DATA EXCERPTS:
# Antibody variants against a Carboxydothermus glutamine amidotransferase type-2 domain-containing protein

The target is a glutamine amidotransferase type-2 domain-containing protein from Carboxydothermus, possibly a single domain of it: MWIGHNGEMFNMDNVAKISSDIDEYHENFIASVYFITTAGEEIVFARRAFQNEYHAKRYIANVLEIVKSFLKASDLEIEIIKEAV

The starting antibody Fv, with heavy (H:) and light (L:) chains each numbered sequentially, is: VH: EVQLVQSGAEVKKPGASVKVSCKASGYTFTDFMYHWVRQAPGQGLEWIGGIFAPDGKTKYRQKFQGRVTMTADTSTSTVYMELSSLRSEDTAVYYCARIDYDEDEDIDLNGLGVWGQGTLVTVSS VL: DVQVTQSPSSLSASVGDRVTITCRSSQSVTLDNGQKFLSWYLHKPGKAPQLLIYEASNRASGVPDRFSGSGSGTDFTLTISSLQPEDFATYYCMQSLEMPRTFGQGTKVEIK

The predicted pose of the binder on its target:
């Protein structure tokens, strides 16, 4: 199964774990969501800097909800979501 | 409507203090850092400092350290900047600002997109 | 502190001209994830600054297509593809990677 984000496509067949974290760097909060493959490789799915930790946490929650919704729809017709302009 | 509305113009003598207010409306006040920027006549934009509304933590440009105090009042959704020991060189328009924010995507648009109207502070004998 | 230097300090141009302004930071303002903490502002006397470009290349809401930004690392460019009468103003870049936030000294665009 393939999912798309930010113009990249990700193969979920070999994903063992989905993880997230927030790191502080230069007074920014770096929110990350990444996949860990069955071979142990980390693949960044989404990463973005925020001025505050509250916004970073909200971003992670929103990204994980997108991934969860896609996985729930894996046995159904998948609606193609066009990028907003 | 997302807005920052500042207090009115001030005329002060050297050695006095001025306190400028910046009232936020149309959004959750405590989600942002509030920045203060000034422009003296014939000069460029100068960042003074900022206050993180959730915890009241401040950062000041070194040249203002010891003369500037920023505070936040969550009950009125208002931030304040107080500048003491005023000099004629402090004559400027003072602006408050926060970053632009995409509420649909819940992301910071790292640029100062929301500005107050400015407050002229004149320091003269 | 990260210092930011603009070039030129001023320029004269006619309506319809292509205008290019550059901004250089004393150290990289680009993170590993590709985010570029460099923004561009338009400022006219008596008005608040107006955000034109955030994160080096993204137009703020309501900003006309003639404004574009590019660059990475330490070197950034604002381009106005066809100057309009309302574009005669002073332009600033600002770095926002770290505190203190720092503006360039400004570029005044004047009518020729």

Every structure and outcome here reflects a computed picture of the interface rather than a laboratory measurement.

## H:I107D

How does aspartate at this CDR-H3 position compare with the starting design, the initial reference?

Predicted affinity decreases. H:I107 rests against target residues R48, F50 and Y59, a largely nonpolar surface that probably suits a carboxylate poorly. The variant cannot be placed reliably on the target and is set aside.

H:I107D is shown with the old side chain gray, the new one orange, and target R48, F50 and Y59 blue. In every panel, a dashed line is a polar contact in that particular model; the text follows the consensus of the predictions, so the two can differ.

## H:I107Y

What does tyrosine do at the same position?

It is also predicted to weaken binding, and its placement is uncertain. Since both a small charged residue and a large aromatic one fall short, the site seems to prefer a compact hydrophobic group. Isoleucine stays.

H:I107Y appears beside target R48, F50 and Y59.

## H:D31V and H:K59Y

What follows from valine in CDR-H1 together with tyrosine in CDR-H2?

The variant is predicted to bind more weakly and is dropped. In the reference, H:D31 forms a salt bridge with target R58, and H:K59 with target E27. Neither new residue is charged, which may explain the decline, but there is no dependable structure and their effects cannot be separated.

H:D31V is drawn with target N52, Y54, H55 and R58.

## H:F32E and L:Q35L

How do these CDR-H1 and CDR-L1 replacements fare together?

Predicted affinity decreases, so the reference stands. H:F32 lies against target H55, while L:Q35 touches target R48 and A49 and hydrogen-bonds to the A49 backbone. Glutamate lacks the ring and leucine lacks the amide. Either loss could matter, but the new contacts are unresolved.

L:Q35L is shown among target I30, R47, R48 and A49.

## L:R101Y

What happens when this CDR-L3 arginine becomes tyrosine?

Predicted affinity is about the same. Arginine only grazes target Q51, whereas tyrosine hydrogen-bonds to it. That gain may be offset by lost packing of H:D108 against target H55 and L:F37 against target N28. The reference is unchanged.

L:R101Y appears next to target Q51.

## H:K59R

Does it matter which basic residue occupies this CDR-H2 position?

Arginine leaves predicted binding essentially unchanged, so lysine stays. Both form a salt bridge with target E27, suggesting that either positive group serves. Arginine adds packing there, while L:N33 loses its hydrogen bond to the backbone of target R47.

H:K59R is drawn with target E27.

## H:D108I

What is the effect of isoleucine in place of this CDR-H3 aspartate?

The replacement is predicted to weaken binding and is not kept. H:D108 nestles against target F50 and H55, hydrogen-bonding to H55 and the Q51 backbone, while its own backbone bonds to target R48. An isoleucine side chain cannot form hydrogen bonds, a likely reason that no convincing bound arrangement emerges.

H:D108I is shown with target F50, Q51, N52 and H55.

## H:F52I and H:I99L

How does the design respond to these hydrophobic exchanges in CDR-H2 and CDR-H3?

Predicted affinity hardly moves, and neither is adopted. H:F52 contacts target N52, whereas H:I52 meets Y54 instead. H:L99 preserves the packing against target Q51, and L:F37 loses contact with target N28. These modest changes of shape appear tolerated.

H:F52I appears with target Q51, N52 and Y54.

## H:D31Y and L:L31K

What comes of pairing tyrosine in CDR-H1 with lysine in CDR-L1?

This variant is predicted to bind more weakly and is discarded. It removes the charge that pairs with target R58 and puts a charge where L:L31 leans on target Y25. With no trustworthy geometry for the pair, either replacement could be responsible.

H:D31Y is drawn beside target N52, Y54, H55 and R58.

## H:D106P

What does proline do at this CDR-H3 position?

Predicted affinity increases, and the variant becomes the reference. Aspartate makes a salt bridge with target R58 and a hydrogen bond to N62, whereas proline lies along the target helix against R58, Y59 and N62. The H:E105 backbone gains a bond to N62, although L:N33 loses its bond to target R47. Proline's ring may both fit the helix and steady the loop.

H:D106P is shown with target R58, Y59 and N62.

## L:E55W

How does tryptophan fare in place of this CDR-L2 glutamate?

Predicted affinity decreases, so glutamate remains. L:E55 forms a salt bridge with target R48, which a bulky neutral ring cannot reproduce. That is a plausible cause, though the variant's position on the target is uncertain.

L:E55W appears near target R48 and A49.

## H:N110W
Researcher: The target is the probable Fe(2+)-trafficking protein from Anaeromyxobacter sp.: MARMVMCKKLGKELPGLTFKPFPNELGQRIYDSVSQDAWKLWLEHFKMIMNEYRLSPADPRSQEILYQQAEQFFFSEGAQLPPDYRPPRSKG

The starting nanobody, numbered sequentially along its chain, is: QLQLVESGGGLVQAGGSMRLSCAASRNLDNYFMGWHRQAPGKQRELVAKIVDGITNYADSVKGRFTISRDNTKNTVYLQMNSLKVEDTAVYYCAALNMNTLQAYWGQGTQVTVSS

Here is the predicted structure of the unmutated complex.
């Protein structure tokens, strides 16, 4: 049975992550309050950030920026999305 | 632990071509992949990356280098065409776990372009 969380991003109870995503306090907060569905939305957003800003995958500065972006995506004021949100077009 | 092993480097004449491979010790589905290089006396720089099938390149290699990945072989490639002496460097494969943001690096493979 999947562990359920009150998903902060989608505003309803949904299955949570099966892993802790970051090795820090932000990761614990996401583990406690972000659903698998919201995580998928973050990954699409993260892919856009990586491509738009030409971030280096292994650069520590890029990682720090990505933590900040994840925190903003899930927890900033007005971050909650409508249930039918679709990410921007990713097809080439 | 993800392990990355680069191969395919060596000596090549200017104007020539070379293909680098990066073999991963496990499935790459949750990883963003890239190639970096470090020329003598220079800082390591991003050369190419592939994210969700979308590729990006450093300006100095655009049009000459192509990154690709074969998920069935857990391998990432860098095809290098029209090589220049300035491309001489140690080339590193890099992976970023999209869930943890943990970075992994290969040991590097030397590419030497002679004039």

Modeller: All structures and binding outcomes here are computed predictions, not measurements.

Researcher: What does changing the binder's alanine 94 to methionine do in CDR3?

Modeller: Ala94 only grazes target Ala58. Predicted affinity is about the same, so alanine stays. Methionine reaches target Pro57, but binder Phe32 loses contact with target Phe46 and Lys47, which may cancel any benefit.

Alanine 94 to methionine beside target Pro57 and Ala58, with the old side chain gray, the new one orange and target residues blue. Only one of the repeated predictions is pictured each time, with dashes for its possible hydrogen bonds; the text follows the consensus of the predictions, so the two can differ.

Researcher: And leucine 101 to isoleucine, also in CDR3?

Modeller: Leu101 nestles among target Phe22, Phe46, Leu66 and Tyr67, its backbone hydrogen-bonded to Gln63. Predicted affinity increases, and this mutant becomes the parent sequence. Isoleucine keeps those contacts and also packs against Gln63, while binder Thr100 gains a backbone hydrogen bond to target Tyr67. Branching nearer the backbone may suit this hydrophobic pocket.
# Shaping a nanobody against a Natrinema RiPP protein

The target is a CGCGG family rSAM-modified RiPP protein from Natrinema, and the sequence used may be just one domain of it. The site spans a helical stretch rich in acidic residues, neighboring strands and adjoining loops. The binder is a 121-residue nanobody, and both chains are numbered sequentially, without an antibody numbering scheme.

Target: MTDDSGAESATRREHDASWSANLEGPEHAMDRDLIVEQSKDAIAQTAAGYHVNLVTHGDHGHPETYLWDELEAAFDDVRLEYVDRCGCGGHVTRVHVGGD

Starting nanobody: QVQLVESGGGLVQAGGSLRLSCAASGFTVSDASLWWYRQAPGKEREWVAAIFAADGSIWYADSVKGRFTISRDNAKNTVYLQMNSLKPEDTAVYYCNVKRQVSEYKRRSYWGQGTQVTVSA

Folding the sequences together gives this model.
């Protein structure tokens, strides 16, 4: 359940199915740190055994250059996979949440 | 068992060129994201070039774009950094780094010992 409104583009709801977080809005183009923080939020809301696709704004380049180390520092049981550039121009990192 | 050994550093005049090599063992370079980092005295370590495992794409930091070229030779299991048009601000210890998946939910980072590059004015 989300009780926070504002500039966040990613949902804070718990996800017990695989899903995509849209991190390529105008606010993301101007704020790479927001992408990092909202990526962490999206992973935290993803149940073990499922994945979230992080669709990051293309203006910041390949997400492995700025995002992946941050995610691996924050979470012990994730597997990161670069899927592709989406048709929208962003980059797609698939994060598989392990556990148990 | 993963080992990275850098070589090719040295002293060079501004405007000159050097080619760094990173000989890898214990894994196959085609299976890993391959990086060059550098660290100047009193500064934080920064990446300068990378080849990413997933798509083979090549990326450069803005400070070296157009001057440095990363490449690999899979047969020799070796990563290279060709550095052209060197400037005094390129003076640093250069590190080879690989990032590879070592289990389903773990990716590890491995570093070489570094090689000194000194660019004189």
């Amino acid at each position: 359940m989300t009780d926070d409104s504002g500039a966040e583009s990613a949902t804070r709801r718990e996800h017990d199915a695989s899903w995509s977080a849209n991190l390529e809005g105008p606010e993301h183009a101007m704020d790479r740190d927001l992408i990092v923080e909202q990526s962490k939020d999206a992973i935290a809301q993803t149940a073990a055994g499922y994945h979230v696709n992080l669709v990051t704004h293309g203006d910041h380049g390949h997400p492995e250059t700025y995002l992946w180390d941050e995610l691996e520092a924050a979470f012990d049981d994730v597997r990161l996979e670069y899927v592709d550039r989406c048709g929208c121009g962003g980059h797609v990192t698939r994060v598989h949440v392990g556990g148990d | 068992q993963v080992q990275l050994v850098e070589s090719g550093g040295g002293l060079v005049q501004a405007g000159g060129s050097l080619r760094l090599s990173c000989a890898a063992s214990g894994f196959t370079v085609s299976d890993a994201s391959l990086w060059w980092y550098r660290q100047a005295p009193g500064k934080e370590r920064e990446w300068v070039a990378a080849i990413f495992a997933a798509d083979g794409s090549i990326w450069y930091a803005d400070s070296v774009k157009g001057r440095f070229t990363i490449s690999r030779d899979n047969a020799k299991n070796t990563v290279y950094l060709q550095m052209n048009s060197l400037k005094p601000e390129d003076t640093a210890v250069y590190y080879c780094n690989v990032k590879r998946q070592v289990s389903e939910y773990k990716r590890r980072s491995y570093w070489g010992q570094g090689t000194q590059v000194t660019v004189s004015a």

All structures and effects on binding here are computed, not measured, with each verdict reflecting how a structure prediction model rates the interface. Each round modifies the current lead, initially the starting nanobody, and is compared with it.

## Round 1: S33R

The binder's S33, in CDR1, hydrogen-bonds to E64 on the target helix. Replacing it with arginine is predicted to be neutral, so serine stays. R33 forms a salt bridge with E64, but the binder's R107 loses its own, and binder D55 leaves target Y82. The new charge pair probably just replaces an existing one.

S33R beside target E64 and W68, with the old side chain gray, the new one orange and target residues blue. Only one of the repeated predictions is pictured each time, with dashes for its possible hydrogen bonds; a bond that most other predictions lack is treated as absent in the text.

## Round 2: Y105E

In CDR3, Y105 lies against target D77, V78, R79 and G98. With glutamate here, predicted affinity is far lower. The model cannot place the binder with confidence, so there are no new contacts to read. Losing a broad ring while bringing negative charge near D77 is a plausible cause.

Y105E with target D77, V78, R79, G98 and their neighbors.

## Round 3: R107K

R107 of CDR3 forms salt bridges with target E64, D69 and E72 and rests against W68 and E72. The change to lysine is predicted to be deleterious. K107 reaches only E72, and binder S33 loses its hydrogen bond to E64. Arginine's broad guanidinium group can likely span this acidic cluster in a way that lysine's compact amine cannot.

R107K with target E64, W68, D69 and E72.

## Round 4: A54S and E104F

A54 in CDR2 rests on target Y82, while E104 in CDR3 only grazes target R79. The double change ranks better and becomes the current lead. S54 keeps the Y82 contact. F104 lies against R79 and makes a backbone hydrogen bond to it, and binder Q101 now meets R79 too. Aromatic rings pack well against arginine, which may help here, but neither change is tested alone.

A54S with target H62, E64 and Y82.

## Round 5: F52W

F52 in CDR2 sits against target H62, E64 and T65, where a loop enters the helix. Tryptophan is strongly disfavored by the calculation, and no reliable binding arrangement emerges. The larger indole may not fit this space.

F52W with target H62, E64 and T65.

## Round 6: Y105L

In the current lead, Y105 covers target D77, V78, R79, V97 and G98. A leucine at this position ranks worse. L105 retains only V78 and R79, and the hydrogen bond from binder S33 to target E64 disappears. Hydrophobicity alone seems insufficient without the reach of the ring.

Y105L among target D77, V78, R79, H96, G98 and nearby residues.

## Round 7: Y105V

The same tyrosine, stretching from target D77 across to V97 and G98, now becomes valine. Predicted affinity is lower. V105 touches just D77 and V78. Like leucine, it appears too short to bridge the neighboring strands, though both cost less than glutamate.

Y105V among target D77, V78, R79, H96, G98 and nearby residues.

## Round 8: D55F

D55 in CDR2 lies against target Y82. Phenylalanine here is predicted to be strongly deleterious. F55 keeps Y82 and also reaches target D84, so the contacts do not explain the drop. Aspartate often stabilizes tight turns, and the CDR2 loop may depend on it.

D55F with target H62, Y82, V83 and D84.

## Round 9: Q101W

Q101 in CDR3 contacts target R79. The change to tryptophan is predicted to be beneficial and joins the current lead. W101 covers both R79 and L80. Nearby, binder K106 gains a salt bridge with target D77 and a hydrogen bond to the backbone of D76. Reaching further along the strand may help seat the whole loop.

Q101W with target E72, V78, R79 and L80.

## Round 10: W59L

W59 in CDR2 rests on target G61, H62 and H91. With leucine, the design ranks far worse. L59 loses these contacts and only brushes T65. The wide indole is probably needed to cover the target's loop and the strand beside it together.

AIM OF THE TASK: Reproduce each line of the material that mentions "effects".

COMPLETED EXERCISE:
The variant is predicted to bind more weakly and is dropped. In the reference, H:D31 forms a salt bridge with target R58, and H:K59 with target E27. Neither new residue is charged, which may explain the decline, but there is no dependable structure and their effects cannot be separated.
All structures and effects on binding here are computed, not measured, with each verdict reflecting how a structure prediction model rates the interface. Each round modifies the current lead, initially the starting nanobody, and is compared with it.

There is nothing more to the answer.